> [Instructions to follow]: An exact copy of the data below is needed; please leave out any pictures.

> [Input records]:
----
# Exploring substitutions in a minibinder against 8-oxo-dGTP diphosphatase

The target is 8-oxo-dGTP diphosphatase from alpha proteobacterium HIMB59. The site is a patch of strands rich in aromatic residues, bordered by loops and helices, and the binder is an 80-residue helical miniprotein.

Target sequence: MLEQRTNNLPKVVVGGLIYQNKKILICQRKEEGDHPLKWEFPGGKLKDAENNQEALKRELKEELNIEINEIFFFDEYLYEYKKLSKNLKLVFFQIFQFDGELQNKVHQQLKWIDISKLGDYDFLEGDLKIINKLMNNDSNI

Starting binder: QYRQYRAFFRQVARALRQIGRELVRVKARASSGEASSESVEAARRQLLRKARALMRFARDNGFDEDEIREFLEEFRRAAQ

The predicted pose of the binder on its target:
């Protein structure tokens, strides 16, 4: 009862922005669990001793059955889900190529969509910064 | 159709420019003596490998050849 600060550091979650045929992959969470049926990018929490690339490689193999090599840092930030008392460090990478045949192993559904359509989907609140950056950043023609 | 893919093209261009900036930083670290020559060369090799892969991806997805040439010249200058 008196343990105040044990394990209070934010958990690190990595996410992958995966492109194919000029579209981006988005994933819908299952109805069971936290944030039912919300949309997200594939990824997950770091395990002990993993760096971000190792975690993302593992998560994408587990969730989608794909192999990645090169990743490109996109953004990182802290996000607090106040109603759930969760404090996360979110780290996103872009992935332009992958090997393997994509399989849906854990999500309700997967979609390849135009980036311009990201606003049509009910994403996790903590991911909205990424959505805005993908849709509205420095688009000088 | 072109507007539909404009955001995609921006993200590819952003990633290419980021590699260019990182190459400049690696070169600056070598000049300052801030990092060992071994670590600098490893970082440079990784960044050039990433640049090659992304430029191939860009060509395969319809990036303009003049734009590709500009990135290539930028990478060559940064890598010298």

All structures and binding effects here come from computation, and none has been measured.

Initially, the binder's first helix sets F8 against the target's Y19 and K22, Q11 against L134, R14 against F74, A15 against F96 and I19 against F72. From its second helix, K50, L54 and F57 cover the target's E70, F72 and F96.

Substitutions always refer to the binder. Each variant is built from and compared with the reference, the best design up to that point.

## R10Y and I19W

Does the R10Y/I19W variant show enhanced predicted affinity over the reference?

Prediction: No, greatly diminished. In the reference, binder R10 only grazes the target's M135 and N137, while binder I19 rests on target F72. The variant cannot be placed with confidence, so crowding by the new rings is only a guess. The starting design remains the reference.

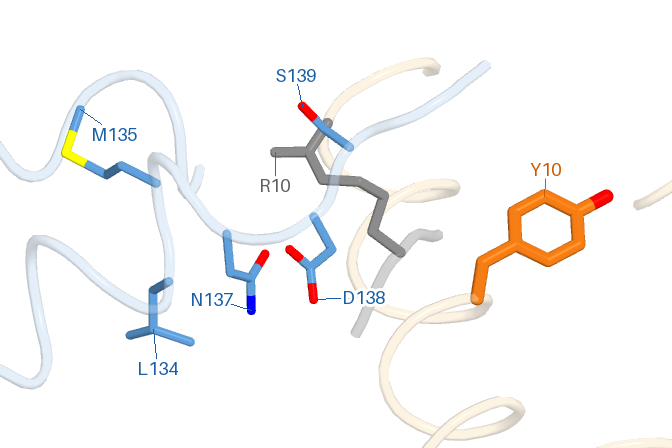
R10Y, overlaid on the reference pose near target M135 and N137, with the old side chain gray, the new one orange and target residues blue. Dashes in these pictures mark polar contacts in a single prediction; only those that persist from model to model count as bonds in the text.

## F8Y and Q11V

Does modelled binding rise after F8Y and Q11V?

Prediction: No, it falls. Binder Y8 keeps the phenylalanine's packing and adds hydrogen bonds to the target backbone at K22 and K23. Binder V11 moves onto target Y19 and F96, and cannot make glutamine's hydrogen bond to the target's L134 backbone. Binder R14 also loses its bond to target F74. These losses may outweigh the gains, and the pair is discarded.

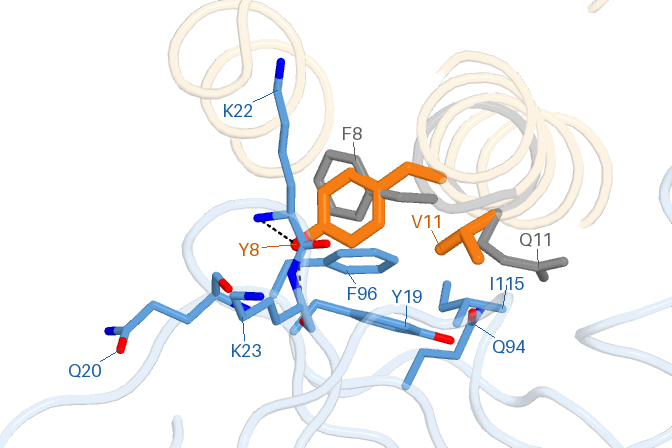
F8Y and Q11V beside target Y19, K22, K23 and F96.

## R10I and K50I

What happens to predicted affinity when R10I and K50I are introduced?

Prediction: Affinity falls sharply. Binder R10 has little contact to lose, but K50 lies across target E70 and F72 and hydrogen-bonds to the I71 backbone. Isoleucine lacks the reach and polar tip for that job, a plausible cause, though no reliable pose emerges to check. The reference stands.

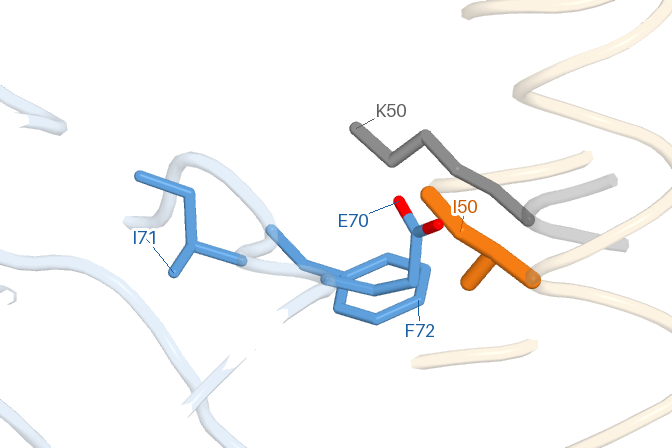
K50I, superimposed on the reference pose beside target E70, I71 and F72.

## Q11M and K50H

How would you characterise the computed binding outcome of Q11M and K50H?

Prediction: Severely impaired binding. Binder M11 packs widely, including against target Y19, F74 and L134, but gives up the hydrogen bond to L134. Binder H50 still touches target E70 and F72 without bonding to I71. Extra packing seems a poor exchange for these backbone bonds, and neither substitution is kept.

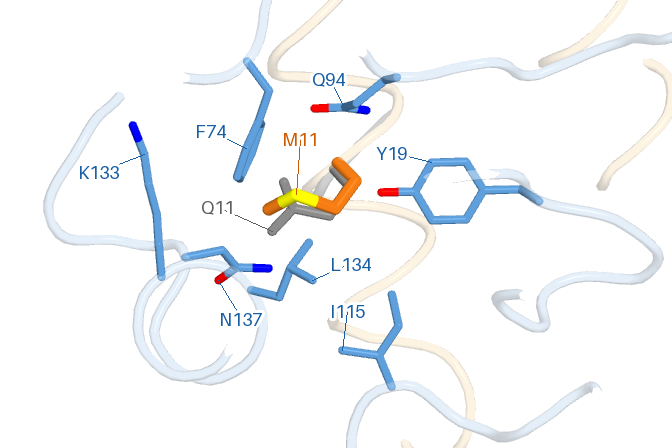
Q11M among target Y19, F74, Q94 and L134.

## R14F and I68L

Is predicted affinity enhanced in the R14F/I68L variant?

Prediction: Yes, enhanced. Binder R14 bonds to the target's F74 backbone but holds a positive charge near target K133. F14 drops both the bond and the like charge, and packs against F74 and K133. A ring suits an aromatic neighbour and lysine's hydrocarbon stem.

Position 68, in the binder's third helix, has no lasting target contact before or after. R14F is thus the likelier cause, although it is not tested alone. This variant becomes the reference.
----
> [Output of the exercise]:
# Exploring substitutions in a minibinder against 8-oxo-dGTP diphosphatase

The target is 8-oxo-dGTP diphosphatase from alpha proteobacterium HIMB59. The site is a patch of strands rich in aromatic residues, bordered by loops and helices, and the binder is an 80-residue helical miniprotein.

Target sequence: MLEQRTNNLPKVVVGGLIYQNKKILICQRKEEGDHPLKWEFPGGKLKDAENNQEALKRELKEELNIEINEIFFFDEYLYEYKKLSKNLKLVFFQIFQFDGELQNKVHQQLKWIDISKLGDYDFLEGDLKIINKLMNNDSNI

Starting binder: QYRQYRAFFRQVARALRQIGRELVRVKARASSGEASSESVEAARRQLLRKARALMRFARDNGFDEDEIREFLEEFRRAAQ

The predicted pose of the binder on its target:
């Protein structure tokens, strides 16, 4: 009862922005669990001793059955889900190529969509910064 | 159709420019003596490998050849 600060550091979650045929992959969470049926990018929490690339490689193999090599840092930030008392460090990478045949192993559904359509989907609140950056950043023609 | 893919093209261009900036930083670290020559060369090799892969991806997805040439010249200058 008196343990105040044990394990209070934010958990690190990595996410992958995966492109194919000029579209981006988005994933819908299952109805069971936290944030039912919300949309997200594939990824997950770091395990002990993993760096971000190792975690993302593992998560994408587990969730989608794909192999990645090169990743490109996109953004990182802290996000607090106040109603759930969760404090996360979110780290996103872009992935332009992958090997393997994509399989849906854990999500309700997967979609390849135009980036311009990201606003049509009910994403996790903590991911909205990424959505805005993908849709509205420095688009000088 | 072109507007539909404009955001995609921006993200590819952003990633290419980021590699260019990182190459400049690696070169600056070598000049300052801030990092060992071994670590600098490893970082440079990784960044050039990433640049090659992304430029191939860009060509395969319809990036303009003049734009590709500009990135290539930028990478060559940064890598010298």

All structures and binding effects here come from computation, and none has been measured.

Initially, the binder's first helix sets F8 against the target's Y19 and K22, Q11 against L134, R14 against F74, A15 against F96 and I19 against F72. From its second helix, K50, L54 and F57 cover the target's E70, F72 and F96.

Substitutions always refer to the binder. Each variant is built from and compared with the reference, the best design up to that point.

## R10Y and I19W

Does the R10Y/I19W variant show enhanced predicted affinity over the reference?

Prediction: No, greatly diminished. In the reference, binder R10 only grazes the target's M135 and N137, while binder I19 rests on target F72. The variant cannot be placed with confidence, so crowding by the new rings is only a guess. The starting design remains the reference.

R10Y, overlaid on the reference pose near target M135 and N137, with the old side chain gray, the new one orange and target residues blue. Dashes in these pictures mark polar contacts in a single prediction; only those that persist from model to model count as bonds in the text.

## F8Y and Q11V

Does modelled binding rise after F8Y and Q11V?

Prediction: No, it falls. Binder Y8 keeps the phenylalanine's packing and adds hydrogen bonds to the target backbone at K22 and K23. Binder V11 moves onto target Y19 and F96, and cannot make glutamine's hydrogen bond to the target's L134 backbone. Binder R14 also loses its bond to target F74. These losses may outweigh the gains, and the pair is discarded.

F8Y and Q11V beside target Y19, K22, K23 and F96.

## R10I and K50I

What happens to predicted affinity when R10I and K50I are introduced?

Prediction: Affinity falls sharply. Binder R10 has little contact to lose, but K50 lies across target E70 and F72 and hydrogen-bonds to the I71 backbone. Isoleucine lacks the reach and polar tip for that job, a plausible cause, though no reliable pose emerges to check. The reference stands.

K50I, superimposed on the reference pose beside target E70, I71 and F72.

## Q11M and K50H

How would you characterise the computed binding outcome of Q11M and K50H?

Prediction: Severely impaired binding. Binder M11 packs widely, including against target Y19, F74 and L134, but gives up the hydrogen bond to L134. Binder H50 still touches target E70 and F72 without bonding to I71. Extra packing seems a poor exchange for these backbone bonds, and neither substitution is kept.

Q11M among target Y19, F74, Q94 and L134.

## R14F and I68L

Is predicted affinity enhanced in the R14F/I68L variant?

Prediction: Yes, enhanced. Binder R14 bonds to the target's F74 backbone but holds a positive charge near target K133. F14 drops both the bond and the like charge, and packs against F74 and K133. A ring suits an aromatic neighbour and lysine's hydrocarbon stem.

Position 68, in the binder's third helix, has no lasting target contact before or after. R14F is thus the likelier cause, although it is not tested alone. This variant becomes the reference.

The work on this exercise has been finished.